We are proud to announce our latest collaborative publication in Energy and Fuels.
This new paper reports the development of a fuel-flexible engine modeling framework. By integrating a computationally efficient Quasi-Dimensional approach with fuel-sensitive combustion models including our ML-based laminar flame speed model, this research provides a new method for evaluating the impact of fuel characteristics on combustion behavior in internal combustion engines.
This achievement was made possible through a fantastic multi-institutional collaborative effort. We extend our gratitude to our co-authors and partners: Prof. Boehman at the University of Michigan, Prof. Han at the University of Suwon, and our own Prof. Jung and Dr. Kwak here at UM-Dearborn.
Congratulations to the entire research team on this excellent work!
https://pubs.acs.org/doi/abs/10.1021/acs.energyfuels.6c00269
We are thrilled to announce that Vijay has won both Second and Third Place at the University of Michigan's Empowering Research with AI Awards! Hosted by the AI Institutes at Michigan (AIIM), this university-wide competition recognizes researchers who are driving discoveries through the innovative use of artificial intelligence. Out of more than 180 submissions across U-M's campuses, taking home two of these competitive awards is a fantastic testament to Vijay’s hard work.

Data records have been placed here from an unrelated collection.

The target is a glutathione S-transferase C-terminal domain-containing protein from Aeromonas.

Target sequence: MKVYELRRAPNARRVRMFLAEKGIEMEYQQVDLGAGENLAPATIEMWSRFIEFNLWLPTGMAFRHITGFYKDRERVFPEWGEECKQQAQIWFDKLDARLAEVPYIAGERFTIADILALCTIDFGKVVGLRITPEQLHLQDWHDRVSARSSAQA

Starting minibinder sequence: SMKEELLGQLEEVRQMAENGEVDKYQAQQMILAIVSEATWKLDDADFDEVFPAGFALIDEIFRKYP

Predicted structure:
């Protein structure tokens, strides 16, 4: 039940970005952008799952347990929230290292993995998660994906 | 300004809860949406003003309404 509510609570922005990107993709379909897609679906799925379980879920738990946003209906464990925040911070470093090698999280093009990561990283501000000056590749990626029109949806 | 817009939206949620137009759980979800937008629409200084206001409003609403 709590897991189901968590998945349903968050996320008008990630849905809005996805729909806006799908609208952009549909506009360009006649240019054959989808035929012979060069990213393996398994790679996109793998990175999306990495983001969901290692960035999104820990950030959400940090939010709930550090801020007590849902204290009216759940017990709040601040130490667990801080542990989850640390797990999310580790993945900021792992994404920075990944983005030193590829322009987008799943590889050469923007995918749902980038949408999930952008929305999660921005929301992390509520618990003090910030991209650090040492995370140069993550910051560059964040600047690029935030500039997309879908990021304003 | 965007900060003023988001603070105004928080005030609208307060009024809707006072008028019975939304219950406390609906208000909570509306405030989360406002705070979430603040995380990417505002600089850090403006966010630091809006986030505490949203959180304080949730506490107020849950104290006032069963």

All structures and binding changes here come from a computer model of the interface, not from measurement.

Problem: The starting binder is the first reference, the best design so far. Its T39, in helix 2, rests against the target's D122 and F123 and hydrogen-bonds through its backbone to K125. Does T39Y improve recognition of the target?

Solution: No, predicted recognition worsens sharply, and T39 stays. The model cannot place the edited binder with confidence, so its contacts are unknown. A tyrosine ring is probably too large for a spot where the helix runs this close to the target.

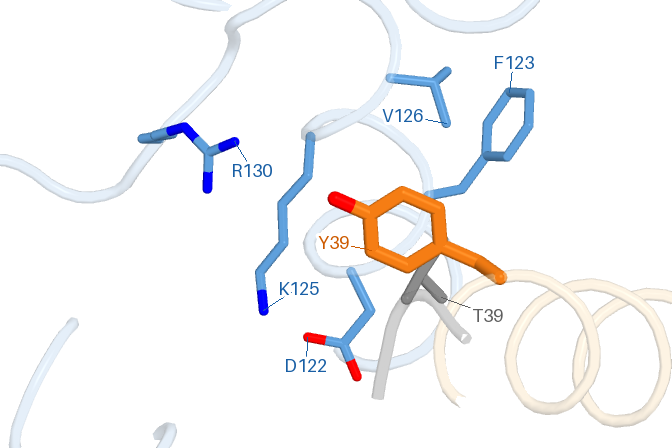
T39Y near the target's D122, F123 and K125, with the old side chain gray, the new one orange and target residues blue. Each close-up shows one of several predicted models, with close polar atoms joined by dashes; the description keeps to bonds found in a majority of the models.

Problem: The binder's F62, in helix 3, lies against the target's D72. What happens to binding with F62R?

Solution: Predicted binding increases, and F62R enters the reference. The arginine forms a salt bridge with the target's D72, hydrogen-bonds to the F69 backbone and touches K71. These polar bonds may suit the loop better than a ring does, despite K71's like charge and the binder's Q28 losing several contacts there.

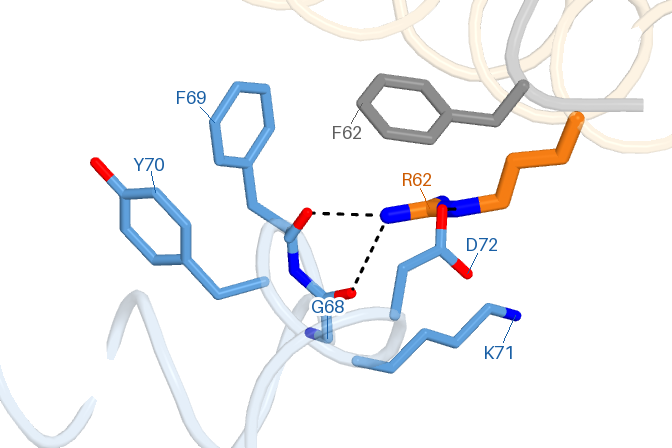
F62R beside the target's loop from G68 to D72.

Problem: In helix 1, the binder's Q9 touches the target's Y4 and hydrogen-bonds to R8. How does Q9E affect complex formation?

Vijay earned Second Place for his independent research conducted prior to joining UM-Dearborn, titled "AgriTwin: An Attention-Based Multimodal Deep Learning Framework for Simultaneous Yield and Price Forecasting in U.S. Specialty Crops," which was also selected for an oral presentation. Additionally, he secured Third Place and a poster presentation for our lab's engine modeling work, "Toward Fuel-Flexible Engine Digital-Twins Enabled by Machine Learning."
Congratulations Vijay!
https://record.umich.edu/articles/aiim-awards-86-research-teams-for-innovative-uses-of-ai/
Congratulations to Vijay on his first publication with our lab! Our latest paper, recently published in Applications in Energy and Combustion Science, successfully utilizes a bagged ensemble of ANN to predict the laminar flame speed of gasoline surrogate fuels and syngas blends. This not only highlights Vijay's excellent work but also marks our group's very first achievement in integrating machine learning techniques with fundamental combustion modeling.
https://www.sciencedirect.com/science/article/pii/S2666352X25000718
We are excited to share our latest research publication, "Electro-Thermal Modeling and Parameter Identification of an EV Battery Pack Using Drive Cycle Data," recently published in the journal Batteries. This paper leverages real-world drive cycle data to improve the accuracy of electro-thermal models for electric vehicles. This work provides valuable insights for developing safer and more efficient battery management systems for future mobility.